---------- RECORD SET

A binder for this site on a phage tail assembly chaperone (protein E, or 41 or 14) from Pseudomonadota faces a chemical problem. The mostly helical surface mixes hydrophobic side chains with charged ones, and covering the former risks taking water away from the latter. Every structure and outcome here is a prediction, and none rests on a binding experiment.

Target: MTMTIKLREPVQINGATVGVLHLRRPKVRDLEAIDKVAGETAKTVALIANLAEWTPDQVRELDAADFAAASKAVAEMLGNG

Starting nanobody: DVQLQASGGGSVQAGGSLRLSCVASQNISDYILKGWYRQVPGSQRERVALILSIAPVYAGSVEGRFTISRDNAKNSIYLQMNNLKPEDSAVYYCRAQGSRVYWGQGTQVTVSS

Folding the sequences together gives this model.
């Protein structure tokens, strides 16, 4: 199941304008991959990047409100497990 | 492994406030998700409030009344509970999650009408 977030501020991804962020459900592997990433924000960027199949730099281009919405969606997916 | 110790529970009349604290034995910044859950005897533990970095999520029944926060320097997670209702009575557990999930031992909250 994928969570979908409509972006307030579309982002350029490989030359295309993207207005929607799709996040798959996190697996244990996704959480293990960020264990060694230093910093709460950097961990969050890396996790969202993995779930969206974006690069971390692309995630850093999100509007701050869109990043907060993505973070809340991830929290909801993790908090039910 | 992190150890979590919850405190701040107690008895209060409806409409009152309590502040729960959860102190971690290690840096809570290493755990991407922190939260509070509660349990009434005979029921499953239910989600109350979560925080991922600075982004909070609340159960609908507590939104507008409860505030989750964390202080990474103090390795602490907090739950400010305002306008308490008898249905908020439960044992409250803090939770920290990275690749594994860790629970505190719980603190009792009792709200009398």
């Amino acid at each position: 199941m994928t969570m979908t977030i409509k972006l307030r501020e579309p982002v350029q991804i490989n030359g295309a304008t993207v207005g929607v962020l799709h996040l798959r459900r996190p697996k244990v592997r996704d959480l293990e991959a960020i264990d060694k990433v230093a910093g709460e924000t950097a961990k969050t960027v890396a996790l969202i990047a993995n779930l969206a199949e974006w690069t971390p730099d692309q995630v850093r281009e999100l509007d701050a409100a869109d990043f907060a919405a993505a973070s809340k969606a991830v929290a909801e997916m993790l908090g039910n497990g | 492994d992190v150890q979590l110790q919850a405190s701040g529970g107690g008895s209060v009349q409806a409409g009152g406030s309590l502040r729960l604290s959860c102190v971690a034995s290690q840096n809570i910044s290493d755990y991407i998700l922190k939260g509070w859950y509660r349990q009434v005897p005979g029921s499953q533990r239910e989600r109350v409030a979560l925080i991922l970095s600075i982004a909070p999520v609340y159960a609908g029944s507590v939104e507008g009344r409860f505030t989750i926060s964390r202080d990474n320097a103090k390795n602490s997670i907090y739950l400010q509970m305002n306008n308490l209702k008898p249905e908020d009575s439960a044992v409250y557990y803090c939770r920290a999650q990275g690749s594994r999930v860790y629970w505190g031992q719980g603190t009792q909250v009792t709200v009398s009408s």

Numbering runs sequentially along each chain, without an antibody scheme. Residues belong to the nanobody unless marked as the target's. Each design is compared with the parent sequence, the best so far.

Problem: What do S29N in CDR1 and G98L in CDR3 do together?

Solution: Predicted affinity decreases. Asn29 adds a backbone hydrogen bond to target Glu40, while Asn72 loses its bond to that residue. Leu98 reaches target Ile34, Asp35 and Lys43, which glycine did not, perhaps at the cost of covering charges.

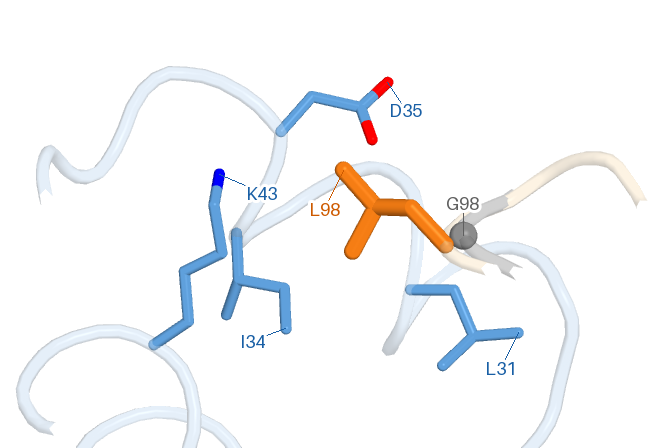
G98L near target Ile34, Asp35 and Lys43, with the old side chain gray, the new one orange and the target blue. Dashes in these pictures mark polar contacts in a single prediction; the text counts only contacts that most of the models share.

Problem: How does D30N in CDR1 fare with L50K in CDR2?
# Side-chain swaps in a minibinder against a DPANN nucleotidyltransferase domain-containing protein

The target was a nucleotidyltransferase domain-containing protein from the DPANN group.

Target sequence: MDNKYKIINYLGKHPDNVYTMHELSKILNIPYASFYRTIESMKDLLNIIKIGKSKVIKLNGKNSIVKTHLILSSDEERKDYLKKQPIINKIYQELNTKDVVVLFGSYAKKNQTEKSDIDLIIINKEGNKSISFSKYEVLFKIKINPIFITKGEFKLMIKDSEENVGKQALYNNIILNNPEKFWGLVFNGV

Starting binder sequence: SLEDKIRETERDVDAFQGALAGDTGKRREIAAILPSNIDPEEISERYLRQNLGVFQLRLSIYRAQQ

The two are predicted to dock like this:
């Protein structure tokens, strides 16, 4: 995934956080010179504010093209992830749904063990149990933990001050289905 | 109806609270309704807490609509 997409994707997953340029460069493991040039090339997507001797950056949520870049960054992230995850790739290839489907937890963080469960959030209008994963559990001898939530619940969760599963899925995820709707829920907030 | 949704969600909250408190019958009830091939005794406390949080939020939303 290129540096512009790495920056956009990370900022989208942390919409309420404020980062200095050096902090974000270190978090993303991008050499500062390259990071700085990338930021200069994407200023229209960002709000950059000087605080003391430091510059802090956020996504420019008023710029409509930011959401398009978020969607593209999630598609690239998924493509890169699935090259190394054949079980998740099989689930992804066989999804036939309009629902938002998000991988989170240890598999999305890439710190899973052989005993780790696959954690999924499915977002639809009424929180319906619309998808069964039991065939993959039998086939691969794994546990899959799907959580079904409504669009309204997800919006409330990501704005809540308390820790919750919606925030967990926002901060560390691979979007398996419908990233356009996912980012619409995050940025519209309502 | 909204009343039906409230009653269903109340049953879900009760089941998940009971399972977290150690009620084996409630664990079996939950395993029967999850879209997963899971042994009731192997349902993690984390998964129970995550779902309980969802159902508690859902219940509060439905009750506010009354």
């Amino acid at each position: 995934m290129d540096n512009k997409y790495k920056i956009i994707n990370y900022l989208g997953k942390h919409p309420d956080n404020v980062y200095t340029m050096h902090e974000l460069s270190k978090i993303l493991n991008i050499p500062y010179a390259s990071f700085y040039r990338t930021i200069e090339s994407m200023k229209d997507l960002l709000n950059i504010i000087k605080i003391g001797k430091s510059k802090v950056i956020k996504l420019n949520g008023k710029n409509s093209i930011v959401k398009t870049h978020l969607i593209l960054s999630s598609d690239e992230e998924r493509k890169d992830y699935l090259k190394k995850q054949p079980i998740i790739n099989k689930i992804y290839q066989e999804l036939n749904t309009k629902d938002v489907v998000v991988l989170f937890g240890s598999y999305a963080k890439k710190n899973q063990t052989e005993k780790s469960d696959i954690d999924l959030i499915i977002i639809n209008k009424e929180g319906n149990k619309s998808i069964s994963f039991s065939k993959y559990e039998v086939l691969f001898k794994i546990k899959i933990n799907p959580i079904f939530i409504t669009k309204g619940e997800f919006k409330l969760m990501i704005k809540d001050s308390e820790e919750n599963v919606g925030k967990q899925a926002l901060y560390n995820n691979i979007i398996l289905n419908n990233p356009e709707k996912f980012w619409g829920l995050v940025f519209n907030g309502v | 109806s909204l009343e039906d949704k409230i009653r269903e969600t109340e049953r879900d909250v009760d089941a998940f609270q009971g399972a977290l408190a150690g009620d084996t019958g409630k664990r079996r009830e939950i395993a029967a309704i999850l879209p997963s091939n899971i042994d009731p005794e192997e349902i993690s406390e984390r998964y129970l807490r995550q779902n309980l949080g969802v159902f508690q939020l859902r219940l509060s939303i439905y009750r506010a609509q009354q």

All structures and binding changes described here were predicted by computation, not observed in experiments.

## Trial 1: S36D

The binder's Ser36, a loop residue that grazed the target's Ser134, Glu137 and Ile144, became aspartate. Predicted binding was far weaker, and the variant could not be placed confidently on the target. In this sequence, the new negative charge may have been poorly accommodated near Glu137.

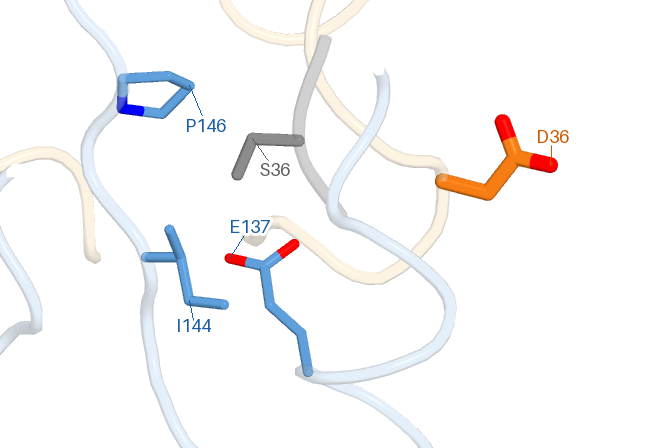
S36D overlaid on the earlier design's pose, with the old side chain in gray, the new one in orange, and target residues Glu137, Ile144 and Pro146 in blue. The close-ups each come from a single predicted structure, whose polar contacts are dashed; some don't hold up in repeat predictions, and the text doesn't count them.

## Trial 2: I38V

--------------------

- **EXERCISE**
Only one span is wanted. It runs from the first line of the listing through the line with "Folding the sequences", and each line must match exactly.

- **SOLUTION**
A binder for this site on a phage tail assembly chaperone (protein E, or 41 or 14) from Pseudomonadota faces a chemical problem. The mostly helical surface mixes hydrophobic side chains with charged ones, and covering the former risks taking water away from the latter. Every structure and outcome here is a prediction, and none rests on a binding experiment.

Target: MTMTIKLREPVQINGATVGVLHLRRPKVRDLEAIDKVAGETAKTVALIANLAEWTPDQVRELDAADFAAASKAVAEMLGNG

Starting nanobody: DVQLQASGGGSVQAGGSLRLSCVASQNISDYILKGWYRQVPGSQRERVALILSIAPVYAGSVEGRFTISRDNAKNSIYLQMNNLKPEDSAVYYCRAQGSRVYWGQGTQVTVSS

Folding the sequences together gives this model.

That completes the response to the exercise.